Henderson received her Accredited Customer Service Representative license from the State of Texas in December 1992. “I was a customer service rep, waiting on customers and talking to them about insurance, but I couldn’t sign any contracts until I became an agent.” In December 1995, Henderson went through the rigorous process of testing to become a licensed insurance agent in Texas and a non-residential agent in Arkansas.

That is also the same year Henderson married her husband, Walter. As a young single mom, she had done what it took to make sure she and her children thrived. “I had a job where I cleaned a building at night, and Offenhauser asked me if I wanted to clean their building and work as well.” With her new marriage, the couple became partners in her cleaning responsibilities as her new husband wanted to lighten some of her load. “He wanted to clean the building to keep me from having to do it. Now, we have a little cleaning business on the side where he cleans office buildings. I still clean one… my son Michael’s office building.”

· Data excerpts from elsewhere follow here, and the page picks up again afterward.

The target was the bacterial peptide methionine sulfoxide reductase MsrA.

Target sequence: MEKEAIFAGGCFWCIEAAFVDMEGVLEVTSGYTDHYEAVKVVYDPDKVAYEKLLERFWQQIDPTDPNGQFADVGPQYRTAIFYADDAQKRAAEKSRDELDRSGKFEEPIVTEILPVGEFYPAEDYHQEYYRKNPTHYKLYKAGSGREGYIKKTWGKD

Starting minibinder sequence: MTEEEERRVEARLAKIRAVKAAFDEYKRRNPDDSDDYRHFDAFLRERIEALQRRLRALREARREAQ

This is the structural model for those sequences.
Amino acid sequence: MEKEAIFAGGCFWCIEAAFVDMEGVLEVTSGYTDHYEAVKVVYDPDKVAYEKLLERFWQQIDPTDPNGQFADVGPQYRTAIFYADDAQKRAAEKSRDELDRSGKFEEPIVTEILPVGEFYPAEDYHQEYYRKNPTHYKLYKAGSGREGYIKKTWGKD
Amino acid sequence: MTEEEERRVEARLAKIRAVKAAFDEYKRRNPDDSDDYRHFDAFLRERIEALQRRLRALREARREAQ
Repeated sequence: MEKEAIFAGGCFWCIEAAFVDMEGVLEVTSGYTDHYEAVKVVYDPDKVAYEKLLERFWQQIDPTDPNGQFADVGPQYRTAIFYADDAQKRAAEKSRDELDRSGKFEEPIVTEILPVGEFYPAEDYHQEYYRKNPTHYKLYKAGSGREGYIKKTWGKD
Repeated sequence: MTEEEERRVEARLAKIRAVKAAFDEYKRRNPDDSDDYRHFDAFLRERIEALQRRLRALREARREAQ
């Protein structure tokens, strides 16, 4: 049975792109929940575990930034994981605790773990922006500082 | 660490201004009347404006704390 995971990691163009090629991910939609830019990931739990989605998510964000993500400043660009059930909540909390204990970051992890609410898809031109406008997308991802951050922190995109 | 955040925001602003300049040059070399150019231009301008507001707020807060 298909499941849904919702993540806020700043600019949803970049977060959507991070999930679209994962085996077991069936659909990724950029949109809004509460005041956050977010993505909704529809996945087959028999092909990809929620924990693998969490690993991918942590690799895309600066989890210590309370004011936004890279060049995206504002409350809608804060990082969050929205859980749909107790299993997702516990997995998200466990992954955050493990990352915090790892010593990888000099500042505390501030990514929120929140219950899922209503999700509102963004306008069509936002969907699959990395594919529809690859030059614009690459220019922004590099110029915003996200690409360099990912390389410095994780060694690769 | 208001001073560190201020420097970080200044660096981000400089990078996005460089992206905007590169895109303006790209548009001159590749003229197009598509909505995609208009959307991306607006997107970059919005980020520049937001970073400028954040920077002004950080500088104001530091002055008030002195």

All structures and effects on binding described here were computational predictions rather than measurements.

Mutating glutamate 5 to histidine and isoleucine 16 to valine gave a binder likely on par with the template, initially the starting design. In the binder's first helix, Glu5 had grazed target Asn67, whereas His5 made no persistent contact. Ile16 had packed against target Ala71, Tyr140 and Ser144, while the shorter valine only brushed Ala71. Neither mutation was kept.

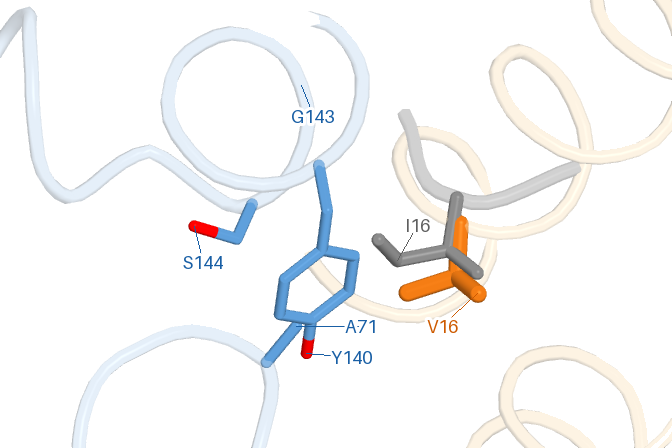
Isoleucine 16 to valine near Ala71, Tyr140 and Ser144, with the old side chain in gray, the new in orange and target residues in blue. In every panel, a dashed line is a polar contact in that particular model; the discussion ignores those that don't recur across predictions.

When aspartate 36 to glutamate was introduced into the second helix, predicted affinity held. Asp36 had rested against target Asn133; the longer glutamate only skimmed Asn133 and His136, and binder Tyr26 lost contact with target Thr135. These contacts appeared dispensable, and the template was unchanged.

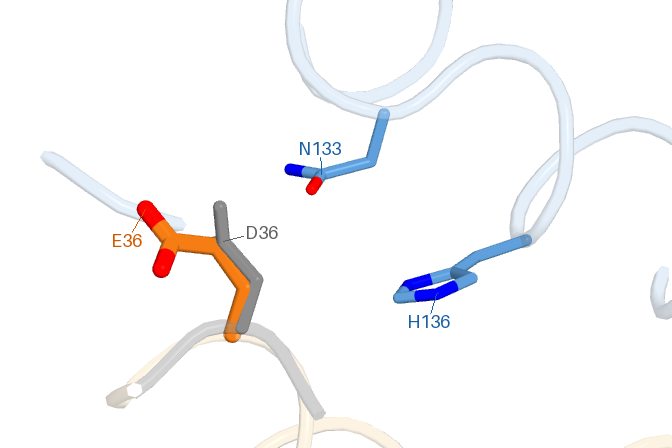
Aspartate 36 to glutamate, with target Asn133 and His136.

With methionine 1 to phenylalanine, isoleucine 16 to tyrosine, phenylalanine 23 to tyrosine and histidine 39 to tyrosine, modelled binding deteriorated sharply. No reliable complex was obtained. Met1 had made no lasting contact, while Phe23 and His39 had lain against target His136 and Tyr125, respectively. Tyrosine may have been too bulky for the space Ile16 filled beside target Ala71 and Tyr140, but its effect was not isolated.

After 34 years in the insurance business, Henderson is now semi-retired, but she still comes to the office two days a week as an independent contractor. Her gumption to continuously pursue her passions and never slow down has made her an inspiration. She believes it’s important to pass on the things you have learned and always be open to learning something new. Currently enrolled at Texas A&M University-Texarkana, Henderson is pursuing her Bachelor of Applied Arts and Sciences. “Before my mom passed away ten years ago, I talked to her about going back to college, and she said, ‘Linda, you can do it. You are college material.’ and proudly, I just finished my first semester with all A’s.”

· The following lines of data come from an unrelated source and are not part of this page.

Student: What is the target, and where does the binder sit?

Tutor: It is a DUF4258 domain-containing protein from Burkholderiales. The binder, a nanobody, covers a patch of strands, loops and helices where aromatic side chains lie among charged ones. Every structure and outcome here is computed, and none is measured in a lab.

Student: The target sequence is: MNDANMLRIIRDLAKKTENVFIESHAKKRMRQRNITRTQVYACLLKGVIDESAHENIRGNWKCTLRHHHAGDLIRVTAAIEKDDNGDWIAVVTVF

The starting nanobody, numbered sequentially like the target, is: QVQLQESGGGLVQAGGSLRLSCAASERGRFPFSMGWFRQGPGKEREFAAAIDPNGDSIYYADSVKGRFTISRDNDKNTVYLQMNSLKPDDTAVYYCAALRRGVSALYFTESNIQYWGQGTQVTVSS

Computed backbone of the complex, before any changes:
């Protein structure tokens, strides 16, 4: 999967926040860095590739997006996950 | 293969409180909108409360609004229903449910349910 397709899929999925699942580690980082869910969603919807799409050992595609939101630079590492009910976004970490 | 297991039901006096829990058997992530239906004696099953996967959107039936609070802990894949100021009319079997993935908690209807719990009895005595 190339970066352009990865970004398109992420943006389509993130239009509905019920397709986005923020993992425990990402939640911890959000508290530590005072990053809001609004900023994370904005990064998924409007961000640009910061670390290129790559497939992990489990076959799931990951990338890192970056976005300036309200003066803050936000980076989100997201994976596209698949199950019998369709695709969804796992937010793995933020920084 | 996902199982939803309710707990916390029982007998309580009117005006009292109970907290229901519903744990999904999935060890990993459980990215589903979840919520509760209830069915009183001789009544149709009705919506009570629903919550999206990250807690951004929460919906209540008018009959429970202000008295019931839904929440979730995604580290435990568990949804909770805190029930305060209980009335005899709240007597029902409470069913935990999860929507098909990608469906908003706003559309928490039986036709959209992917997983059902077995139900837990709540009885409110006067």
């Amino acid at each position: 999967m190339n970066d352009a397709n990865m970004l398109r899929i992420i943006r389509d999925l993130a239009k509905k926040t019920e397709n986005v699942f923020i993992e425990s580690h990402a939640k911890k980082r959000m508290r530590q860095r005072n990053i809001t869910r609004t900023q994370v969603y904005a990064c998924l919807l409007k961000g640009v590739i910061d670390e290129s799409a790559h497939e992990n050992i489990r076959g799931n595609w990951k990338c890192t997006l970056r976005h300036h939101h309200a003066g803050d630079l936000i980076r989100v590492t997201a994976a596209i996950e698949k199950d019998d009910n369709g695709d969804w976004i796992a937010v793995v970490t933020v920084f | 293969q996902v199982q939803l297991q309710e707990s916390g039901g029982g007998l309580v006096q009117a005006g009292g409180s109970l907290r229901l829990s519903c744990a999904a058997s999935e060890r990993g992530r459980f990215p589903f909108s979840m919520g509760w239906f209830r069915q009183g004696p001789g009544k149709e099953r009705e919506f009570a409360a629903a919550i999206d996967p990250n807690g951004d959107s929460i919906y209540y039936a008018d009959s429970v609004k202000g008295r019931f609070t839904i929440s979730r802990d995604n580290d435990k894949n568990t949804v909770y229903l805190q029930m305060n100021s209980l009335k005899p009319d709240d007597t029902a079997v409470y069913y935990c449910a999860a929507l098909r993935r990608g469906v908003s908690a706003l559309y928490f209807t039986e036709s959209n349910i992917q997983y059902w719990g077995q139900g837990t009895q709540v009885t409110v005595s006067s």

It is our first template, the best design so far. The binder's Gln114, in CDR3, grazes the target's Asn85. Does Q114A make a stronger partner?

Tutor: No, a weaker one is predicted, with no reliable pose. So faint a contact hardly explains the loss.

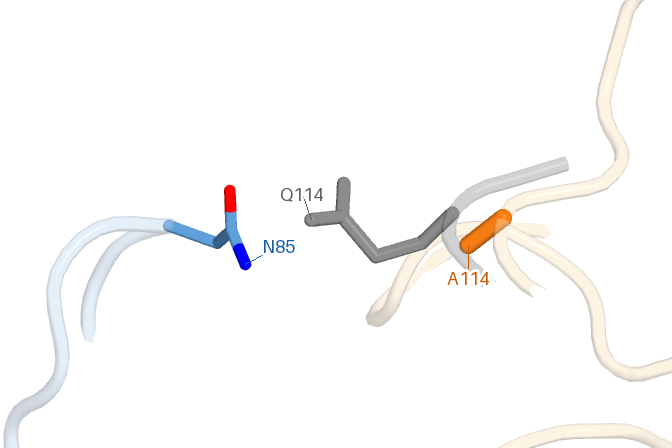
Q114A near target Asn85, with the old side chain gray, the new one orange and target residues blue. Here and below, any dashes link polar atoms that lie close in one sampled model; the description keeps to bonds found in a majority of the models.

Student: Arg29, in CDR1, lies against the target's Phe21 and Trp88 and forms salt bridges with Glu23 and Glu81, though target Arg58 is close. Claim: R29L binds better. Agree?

When Henderson is not busy studying for school, cleaning buildings, singing in the choir at St. Paul’s Missionary Baptist Church, where she has been a member for the past 60 years, or taking care of her husband, five successful children, and many incredible grandchildren, she can be found actively serving her community through the Zeta Amicae of Texarkana USA as the Vice President of Auxiliary. The Zeta Amicae of Texarkana work under the umbrella of the Zeta Phi Beta Sorority. “Our auxiliary works in the community; we help feed the homeless by serving meals. We take socks to nursing homes. We provide snacks and drinks for our law enforcement and fire departments in Texarkana and the surrounding area. We mentor sixth and seventh graders at Texas Middle School, and we call them the Young Tiger Leaders (YTL) or Precious Gems, which is an all-girls club,” said Henderson. It comes as no surprise that Henderson was chosen as Zeta‘s Amicae Person of the Year for 2023.

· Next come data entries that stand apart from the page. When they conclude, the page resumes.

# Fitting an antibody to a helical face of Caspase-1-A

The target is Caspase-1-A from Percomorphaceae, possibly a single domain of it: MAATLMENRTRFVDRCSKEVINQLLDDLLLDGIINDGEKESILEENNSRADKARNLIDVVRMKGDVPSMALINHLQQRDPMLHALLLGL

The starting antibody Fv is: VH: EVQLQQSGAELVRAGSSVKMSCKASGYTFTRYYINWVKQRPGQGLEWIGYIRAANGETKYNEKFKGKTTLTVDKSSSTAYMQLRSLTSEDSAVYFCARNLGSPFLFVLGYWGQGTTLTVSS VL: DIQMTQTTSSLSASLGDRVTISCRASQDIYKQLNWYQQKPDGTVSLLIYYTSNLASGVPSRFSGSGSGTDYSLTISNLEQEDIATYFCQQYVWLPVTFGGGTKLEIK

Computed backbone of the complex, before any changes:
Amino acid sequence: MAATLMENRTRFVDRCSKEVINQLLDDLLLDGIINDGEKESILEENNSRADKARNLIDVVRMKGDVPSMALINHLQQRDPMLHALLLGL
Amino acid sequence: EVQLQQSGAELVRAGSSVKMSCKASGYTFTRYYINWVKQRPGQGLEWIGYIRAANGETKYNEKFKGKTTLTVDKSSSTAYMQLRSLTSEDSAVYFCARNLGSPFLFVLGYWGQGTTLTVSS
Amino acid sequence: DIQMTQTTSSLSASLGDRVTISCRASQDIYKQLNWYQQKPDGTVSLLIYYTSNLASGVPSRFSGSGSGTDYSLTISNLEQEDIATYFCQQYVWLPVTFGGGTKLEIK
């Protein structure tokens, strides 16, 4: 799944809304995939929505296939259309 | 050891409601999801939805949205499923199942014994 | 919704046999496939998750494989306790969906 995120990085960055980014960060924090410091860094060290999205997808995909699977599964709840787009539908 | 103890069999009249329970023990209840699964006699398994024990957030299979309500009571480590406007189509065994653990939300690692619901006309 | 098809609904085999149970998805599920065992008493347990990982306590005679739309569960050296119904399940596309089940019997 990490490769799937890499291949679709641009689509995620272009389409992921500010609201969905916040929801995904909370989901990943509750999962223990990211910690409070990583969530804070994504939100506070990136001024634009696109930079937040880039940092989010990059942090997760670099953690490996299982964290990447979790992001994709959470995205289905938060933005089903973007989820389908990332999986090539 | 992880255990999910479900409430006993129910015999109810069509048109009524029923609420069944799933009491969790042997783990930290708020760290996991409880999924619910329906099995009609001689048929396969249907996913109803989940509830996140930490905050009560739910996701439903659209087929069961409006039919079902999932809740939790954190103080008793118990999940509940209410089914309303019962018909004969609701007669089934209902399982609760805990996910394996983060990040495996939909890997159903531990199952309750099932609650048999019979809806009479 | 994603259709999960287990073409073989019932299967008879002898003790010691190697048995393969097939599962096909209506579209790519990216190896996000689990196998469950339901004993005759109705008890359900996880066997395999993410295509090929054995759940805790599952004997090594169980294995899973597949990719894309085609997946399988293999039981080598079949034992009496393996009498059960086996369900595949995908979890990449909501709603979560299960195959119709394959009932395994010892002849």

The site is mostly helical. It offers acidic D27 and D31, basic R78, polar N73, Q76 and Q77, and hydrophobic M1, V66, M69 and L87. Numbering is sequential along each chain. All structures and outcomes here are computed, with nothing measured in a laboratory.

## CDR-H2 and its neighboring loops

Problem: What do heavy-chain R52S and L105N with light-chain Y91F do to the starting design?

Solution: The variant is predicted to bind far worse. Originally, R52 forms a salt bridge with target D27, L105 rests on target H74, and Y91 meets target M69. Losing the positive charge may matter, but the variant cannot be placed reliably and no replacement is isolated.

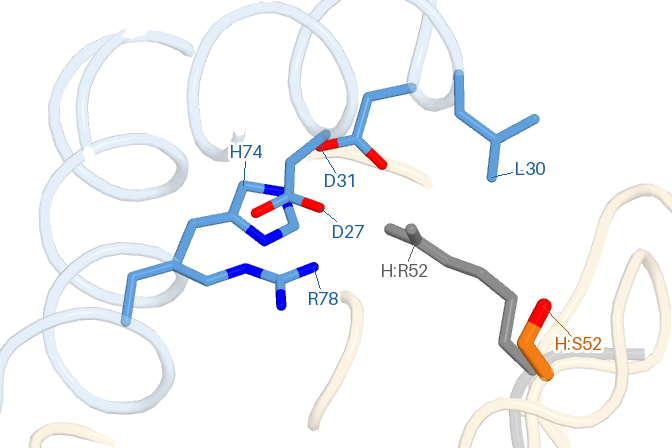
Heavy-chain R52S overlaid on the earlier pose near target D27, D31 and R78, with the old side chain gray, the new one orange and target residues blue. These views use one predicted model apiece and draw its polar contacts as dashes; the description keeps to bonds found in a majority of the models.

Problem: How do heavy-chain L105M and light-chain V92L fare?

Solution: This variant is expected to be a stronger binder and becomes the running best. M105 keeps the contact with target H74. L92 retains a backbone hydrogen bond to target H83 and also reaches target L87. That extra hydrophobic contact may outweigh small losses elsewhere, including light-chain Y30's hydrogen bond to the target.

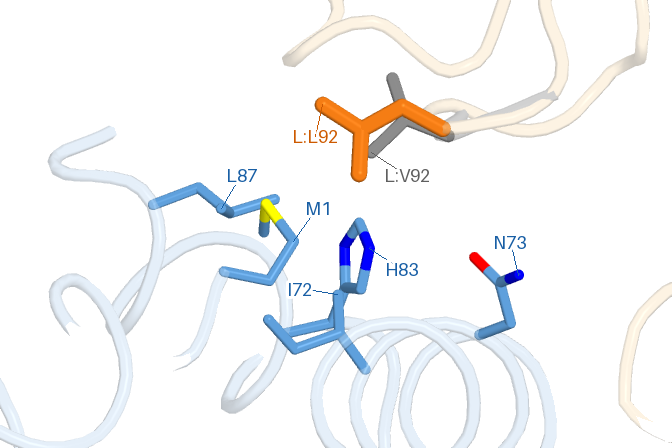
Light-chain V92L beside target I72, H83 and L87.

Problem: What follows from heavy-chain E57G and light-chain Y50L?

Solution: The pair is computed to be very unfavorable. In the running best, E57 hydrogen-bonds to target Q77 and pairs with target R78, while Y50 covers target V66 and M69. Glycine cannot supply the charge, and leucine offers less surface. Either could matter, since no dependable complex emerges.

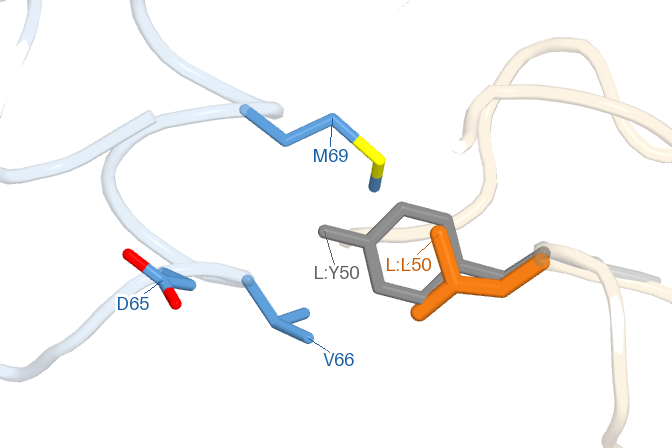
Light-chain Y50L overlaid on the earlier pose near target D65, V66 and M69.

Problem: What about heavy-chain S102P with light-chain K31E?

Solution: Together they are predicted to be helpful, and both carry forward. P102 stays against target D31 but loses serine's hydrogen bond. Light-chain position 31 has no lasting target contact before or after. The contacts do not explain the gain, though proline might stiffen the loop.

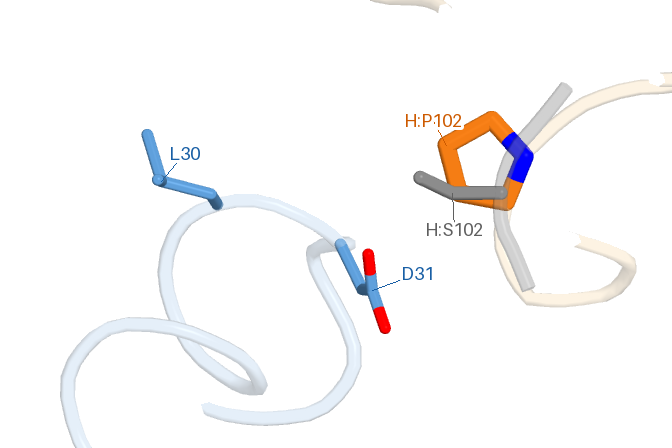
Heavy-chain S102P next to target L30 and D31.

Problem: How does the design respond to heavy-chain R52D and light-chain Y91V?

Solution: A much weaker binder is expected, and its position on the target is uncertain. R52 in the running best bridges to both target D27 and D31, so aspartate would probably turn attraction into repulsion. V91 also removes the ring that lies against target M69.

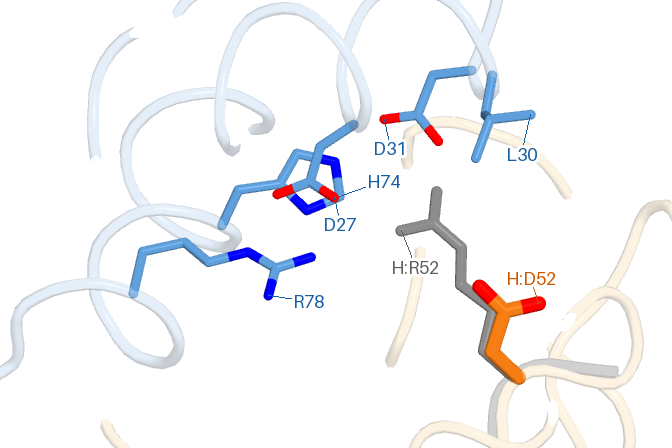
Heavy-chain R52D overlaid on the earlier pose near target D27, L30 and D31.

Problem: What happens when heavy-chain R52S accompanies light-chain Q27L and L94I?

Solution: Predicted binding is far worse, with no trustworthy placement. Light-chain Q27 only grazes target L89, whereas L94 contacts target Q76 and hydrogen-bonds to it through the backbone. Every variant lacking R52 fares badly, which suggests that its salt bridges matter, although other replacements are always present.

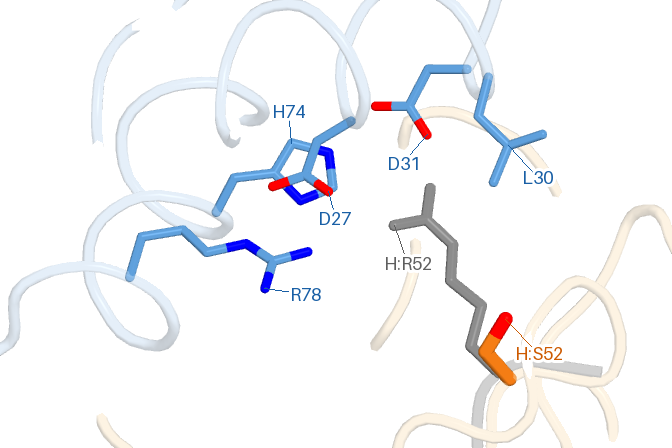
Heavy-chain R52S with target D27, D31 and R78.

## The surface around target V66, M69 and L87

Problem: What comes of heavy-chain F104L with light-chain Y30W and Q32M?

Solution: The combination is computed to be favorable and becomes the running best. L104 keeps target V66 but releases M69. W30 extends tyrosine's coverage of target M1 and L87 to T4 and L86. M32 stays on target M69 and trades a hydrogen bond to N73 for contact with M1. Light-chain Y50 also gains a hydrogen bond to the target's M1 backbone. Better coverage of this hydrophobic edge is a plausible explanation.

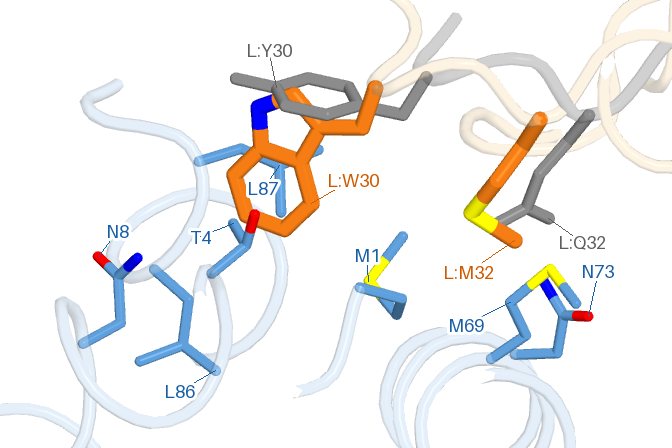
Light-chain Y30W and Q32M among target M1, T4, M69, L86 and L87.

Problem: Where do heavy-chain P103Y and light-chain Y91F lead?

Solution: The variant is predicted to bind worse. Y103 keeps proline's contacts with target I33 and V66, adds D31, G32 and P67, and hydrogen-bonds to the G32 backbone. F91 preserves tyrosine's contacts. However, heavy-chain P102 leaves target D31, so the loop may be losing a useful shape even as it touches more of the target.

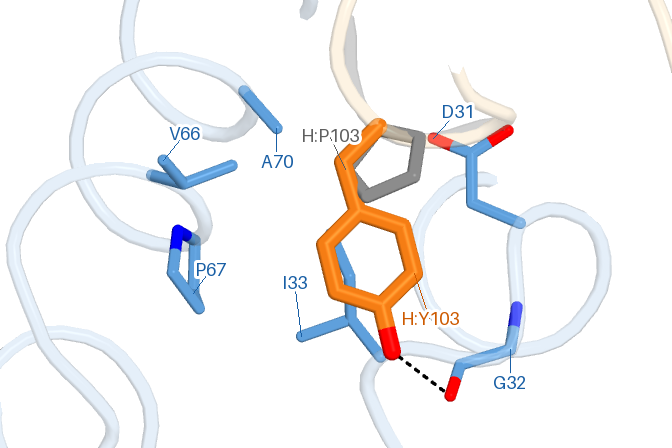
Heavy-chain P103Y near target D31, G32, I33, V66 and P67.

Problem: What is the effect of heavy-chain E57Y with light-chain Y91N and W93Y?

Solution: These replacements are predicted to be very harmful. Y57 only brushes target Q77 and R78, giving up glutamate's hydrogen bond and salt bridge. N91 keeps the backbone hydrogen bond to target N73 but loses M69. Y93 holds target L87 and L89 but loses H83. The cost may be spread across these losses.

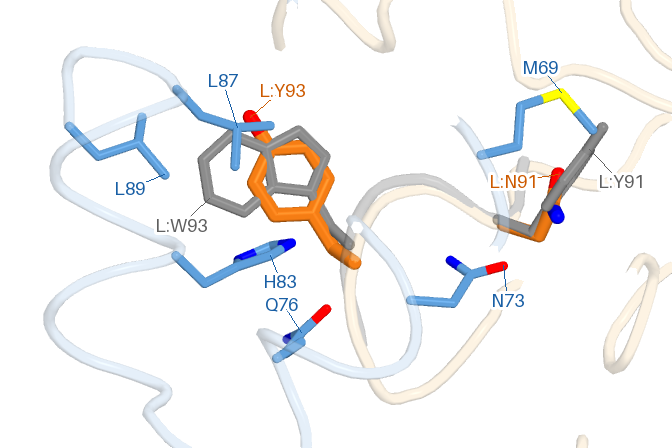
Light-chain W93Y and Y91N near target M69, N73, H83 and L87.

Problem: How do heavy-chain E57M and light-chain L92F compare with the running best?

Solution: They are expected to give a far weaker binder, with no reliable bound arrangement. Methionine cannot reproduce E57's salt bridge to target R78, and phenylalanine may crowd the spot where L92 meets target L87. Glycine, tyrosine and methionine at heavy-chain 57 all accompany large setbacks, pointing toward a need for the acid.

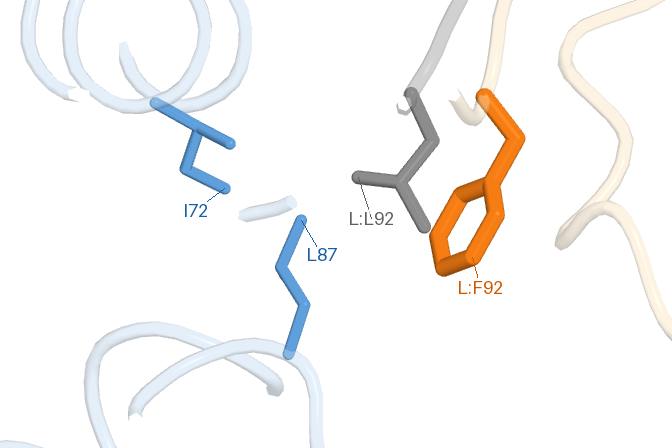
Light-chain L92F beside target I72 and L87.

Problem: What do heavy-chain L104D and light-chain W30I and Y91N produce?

“I’ve always had an extra job or two on the side… I don’t understand how people cannot apply themselves. I don’t want anyone to hand me help when I know I have an able body to work. This is the same mindset I have instilled in each of my children,” said Henderson. While reflecting on her many accomplishments, Henderson recalls times that were not always easy, but it was her faith that sustained her. “There were times I had to hold back tears as some customers were not so nice to me, calling me names and speaking with harsh words, but I thank God for my faith. Overall, it has been great, more good days than bad days.”

Living her life to the fullest, Henderson has become one we could all do well to emulate. Her words of encouragement for the younger generation would be, “If you’re young, go ahead and go to college. There are different ways you can go, and if you don’t have a family that can support you, ask the college. They have the resources to help you. If you have a dream in you, try to do it! Don’t sit on that dream. Get up and move! Don’t wait for someone to hand you something. Work for it!”